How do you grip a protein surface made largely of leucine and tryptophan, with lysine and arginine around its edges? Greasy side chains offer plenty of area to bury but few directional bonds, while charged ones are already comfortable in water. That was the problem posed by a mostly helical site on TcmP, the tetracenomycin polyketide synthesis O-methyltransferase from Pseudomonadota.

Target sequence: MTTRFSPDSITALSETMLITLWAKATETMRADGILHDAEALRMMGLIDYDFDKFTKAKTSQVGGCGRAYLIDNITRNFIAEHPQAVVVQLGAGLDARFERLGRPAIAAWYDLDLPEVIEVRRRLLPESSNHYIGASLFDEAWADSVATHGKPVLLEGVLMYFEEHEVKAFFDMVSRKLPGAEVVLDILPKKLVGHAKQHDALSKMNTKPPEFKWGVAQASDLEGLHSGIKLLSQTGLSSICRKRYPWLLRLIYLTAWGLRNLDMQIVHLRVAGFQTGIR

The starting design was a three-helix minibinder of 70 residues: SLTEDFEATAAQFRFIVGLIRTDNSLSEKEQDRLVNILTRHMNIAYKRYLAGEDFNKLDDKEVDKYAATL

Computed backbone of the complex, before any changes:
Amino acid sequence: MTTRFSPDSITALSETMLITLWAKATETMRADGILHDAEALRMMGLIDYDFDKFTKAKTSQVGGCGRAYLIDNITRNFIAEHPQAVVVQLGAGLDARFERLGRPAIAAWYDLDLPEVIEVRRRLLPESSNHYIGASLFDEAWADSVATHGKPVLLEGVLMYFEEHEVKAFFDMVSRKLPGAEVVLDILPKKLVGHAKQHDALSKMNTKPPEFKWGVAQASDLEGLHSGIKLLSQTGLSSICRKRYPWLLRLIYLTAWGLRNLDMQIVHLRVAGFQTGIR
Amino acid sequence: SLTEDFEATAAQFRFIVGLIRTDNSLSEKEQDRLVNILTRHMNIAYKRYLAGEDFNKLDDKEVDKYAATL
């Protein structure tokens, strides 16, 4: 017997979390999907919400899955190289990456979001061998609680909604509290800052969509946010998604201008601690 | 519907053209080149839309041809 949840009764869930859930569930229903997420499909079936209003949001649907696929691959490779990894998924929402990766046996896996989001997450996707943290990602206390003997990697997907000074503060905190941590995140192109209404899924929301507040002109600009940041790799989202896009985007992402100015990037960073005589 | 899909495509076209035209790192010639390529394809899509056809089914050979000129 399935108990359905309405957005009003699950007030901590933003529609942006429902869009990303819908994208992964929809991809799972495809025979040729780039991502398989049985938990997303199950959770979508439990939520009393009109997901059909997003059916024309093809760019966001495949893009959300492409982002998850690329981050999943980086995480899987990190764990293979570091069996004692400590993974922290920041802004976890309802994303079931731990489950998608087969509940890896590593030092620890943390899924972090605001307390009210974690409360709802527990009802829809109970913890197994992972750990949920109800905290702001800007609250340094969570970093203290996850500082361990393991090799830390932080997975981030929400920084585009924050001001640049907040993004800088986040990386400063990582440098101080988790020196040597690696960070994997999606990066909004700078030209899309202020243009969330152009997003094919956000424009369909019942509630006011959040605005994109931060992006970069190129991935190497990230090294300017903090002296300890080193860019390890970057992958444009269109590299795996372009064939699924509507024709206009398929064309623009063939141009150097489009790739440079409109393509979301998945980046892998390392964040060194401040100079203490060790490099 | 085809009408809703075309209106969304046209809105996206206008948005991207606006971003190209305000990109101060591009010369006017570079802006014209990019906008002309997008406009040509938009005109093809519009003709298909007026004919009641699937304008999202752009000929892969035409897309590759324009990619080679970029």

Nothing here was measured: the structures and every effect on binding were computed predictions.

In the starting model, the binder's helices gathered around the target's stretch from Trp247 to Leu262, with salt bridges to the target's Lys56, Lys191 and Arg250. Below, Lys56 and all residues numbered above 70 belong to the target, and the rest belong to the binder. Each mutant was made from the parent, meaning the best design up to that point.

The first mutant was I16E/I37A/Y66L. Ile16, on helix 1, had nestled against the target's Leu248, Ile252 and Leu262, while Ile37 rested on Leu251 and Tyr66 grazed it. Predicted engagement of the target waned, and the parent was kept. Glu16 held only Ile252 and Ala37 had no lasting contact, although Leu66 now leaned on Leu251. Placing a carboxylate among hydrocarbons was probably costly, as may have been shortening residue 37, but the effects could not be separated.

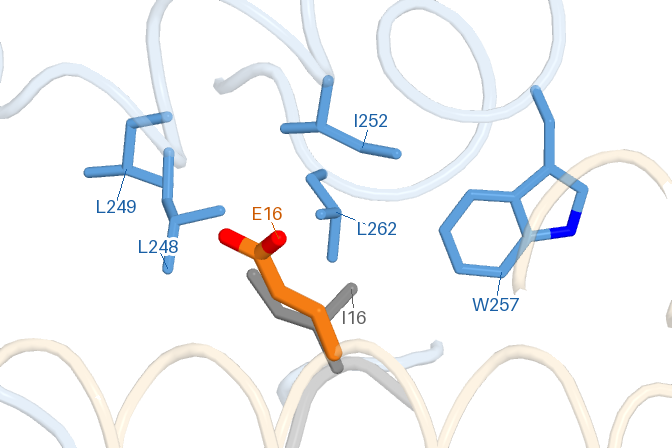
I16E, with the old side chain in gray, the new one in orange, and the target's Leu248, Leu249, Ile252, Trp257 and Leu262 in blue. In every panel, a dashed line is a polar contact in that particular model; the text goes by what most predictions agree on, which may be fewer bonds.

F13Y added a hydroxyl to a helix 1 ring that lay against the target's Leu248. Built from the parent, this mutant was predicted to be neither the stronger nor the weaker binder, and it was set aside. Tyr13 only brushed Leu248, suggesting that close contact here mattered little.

+--

PROBLEM STATEMENT :: Scan the records above for the string "helix", then select every line that holds it.

SOLUTION TO THE PROBLEM ::
The starting design was a three-helix minibinder of 70 residues: SLTEDFEATAAQFRFIVGLIRTDNSLSEKEQDRLVNILTRHMNIAYKRYLAGEDFNKLDDKEVDKYAATL
The first mutant was I16E/I37A/Y66L. Ile16, on helix 1, had nestled against the target's Leu248, Ile252 and Leu262, while Ile37 rested on Leu251 and Tyr66 grazed it. Predicted engagement of the target waned, and the parent was kept. Glu16 held only Ile252 and Ala37 had no lasting contact, although Leu66 now leaned on Leu251. Placing a carboxylate among hydrocarbons was probably costly, as may have been shortening residue 37, but the effects could not be separated.
F13Y added a hydroxyl to a helix 1 ring that lay against the target's Leu248. Built from the parent, this mutant was predicted to be neither the stronger nor the weaker binder, and it was set aside. Tyr13 only brushed Leu248, suggesting that close contact here mattered little.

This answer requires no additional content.